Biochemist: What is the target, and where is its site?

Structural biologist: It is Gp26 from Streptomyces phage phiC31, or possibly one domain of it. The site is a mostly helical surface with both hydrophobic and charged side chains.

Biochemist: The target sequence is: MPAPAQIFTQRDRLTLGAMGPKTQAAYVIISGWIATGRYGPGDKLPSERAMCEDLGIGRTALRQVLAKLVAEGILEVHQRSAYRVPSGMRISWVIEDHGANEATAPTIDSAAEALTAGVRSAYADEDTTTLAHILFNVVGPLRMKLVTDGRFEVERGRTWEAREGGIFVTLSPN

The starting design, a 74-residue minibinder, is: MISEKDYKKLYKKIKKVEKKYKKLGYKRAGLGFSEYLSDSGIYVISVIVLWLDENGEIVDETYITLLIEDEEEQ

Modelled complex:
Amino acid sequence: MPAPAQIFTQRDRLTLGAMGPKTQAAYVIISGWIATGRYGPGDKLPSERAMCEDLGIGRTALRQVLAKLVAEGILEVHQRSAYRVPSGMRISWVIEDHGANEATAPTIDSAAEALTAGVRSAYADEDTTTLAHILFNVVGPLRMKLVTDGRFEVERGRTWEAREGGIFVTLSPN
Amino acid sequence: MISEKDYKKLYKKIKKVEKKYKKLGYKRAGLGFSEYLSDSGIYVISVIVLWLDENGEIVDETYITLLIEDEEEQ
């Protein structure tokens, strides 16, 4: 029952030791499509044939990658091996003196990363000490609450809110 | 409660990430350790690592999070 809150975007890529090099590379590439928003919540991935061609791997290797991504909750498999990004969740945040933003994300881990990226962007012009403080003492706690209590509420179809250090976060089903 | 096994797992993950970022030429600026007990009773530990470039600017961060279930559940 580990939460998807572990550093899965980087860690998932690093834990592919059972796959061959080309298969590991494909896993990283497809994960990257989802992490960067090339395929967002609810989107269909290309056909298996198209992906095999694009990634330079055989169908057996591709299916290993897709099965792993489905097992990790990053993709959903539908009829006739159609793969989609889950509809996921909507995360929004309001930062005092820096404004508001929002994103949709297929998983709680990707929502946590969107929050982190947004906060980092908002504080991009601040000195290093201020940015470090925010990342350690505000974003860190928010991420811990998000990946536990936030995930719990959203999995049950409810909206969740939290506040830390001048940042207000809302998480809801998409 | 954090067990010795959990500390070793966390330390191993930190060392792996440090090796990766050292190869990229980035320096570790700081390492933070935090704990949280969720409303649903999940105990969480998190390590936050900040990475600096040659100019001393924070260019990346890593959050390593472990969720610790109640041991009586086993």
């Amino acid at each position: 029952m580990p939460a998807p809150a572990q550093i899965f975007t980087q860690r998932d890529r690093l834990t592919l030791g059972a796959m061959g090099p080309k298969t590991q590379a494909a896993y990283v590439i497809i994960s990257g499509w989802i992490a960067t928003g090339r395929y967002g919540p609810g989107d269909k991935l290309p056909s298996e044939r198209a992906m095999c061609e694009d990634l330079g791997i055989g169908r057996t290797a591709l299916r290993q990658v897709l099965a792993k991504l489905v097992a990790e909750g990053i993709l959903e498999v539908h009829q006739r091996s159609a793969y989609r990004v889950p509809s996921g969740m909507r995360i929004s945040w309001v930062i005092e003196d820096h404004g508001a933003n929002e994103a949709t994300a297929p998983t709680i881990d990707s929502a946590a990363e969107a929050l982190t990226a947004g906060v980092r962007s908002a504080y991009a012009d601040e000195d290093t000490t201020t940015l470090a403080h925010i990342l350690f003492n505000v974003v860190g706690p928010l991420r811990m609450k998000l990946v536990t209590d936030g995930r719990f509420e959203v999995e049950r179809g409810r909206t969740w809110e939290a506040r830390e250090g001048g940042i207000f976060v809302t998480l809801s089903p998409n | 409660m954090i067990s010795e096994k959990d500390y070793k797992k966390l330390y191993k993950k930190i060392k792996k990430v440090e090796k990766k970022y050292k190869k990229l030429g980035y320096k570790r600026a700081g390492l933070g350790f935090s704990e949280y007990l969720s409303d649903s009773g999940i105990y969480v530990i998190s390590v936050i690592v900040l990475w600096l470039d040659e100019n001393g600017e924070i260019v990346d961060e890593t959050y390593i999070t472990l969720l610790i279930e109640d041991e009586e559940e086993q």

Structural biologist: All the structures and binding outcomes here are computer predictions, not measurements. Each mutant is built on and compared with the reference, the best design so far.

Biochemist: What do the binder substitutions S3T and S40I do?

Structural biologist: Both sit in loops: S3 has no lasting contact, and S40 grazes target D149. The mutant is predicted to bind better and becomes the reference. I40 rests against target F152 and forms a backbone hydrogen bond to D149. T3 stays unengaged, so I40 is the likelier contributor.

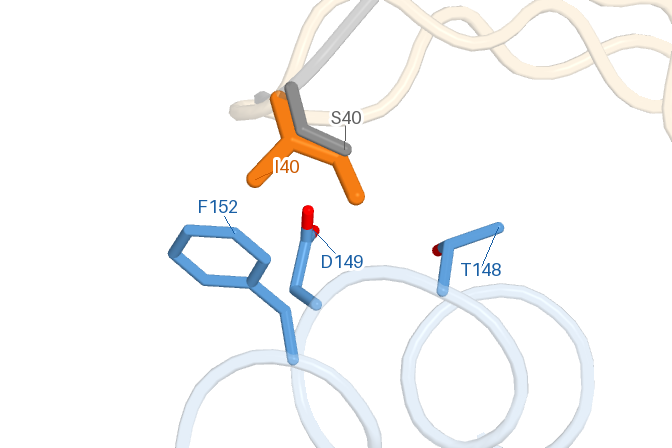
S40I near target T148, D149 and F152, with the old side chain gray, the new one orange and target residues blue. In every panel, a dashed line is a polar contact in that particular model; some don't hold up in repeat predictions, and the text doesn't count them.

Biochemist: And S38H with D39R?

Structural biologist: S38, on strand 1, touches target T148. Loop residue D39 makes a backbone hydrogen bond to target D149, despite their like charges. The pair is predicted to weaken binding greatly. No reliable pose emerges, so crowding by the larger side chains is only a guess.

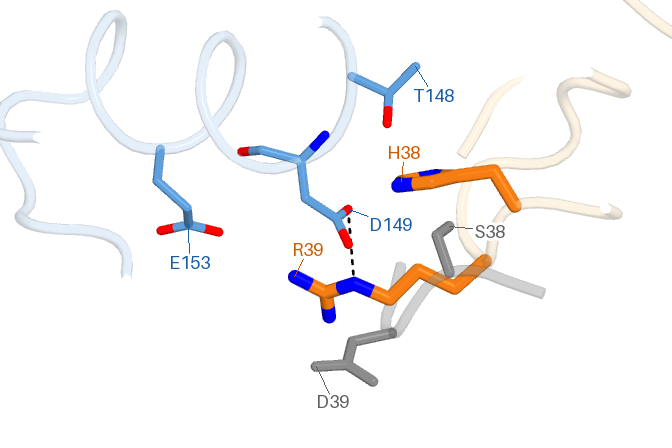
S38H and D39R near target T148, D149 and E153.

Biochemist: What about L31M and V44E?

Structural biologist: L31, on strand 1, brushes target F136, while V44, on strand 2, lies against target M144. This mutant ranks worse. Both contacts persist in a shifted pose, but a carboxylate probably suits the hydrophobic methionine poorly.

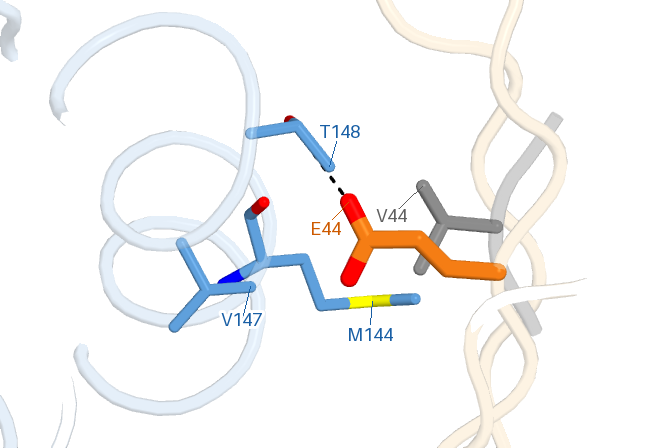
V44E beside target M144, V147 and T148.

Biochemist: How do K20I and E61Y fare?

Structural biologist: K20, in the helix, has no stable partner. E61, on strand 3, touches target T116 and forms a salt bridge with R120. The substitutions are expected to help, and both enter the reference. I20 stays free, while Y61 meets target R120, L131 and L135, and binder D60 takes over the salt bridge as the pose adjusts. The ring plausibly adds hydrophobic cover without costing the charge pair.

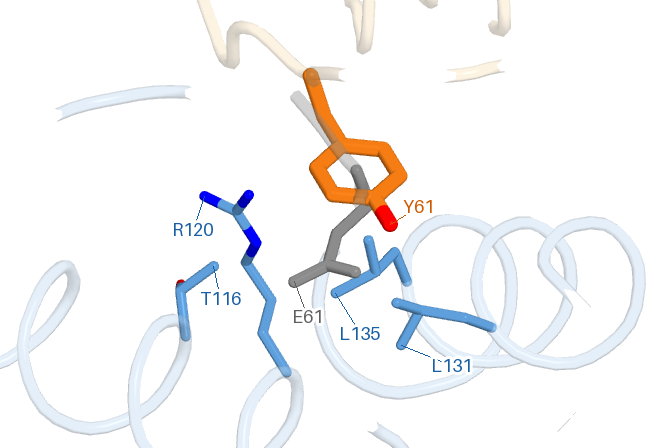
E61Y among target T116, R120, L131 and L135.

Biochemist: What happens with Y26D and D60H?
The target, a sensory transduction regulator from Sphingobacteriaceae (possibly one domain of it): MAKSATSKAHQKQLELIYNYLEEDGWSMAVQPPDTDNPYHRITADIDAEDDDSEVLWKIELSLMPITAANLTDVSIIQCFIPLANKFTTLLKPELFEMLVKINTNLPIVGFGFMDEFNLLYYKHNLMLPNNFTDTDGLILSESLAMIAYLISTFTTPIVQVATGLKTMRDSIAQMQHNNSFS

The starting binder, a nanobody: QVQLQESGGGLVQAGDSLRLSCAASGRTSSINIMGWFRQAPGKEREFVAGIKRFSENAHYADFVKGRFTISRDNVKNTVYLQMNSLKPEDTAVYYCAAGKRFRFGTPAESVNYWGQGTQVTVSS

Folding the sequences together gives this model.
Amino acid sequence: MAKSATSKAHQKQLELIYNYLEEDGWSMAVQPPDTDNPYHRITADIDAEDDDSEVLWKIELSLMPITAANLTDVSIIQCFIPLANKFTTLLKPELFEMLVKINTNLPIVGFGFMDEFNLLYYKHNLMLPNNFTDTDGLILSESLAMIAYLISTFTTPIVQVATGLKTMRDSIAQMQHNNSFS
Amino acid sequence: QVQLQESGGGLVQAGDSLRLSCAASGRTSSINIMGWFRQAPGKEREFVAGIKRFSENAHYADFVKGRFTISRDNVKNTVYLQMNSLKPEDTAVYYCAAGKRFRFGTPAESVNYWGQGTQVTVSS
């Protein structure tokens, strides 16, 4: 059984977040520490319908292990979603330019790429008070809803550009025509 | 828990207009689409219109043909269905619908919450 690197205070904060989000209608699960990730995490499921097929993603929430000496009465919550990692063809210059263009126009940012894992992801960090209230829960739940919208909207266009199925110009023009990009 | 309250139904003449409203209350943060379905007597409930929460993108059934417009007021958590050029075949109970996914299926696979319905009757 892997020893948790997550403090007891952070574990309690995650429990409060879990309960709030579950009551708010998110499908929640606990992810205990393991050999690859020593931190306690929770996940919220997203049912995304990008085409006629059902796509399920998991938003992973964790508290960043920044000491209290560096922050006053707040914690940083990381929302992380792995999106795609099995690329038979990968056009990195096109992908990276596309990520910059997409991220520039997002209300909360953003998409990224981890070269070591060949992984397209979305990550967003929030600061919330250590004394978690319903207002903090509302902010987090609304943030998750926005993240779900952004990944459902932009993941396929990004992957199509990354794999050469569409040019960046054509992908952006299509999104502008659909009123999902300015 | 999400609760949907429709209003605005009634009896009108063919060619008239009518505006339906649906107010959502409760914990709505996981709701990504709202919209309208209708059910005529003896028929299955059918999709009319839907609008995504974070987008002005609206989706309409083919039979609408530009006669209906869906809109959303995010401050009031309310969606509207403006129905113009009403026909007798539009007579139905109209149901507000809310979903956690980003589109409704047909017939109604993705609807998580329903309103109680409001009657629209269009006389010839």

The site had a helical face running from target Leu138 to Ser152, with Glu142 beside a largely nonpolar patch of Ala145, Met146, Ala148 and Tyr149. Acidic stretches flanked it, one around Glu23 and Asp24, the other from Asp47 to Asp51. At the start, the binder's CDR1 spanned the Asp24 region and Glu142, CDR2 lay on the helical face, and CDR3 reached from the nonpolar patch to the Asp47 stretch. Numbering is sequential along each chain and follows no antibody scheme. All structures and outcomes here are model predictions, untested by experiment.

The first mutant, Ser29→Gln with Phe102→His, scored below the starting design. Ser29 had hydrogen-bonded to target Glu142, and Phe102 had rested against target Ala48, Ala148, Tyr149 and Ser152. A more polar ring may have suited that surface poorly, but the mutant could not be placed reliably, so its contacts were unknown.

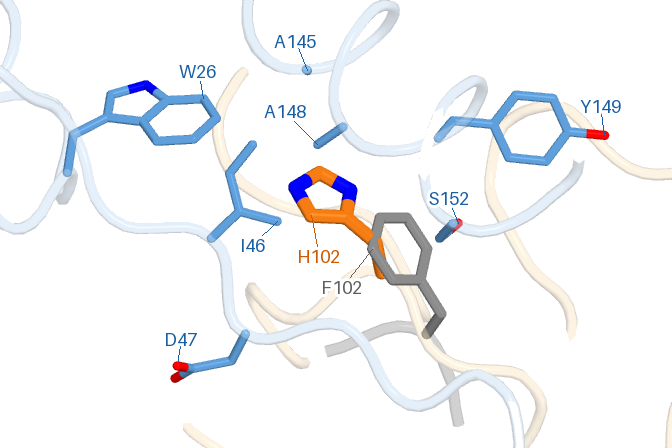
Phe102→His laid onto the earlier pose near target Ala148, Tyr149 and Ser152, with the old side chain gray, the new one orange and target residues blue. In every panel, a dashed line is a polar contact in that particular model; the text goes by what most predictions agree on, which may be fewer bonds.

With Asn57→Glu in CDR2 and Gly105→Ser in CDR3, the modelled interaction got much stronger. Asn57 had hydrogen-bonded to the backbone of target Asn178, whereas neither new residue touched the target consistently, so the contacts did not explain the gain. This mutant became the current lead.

■ Work item
Go through the material and copy every line in which the word "QVQLQESGGGLVQAGDSLRLSCAASGRTSSINIMGWFRQAPGKEREFVAGIKRFSENAHYADFVKGRFTISRDNVKNTVYLQMNSLKPEDTAVYYCAAGKRFRFGTPAESVNYWGQGTQVTVSS" occurs.

■ Response area
The starting binder, a nanobody: QVQLQESGGGLVQAGDSLRLSCAASGRTSSINIMGWFRQAPGKEREFVAGIKRFSENAHYADFVKGRFTISRDNVKNTVYLQMNSLKPEDTAVYYCAAGKRFRFGTPAESVNYWGQGTQVTVSS
Amino acid sequence: QVQLQESGGGLVQAGDSLRLSCAASGRTSSINIMGWFRQAPGKEREFVAGIKRFSENAHYADFVKGRFTISRDNVKNTVYLQMNSLKPEDTAVYYCAAGKRFRFGTPAESVNYWGQGTQVTVSS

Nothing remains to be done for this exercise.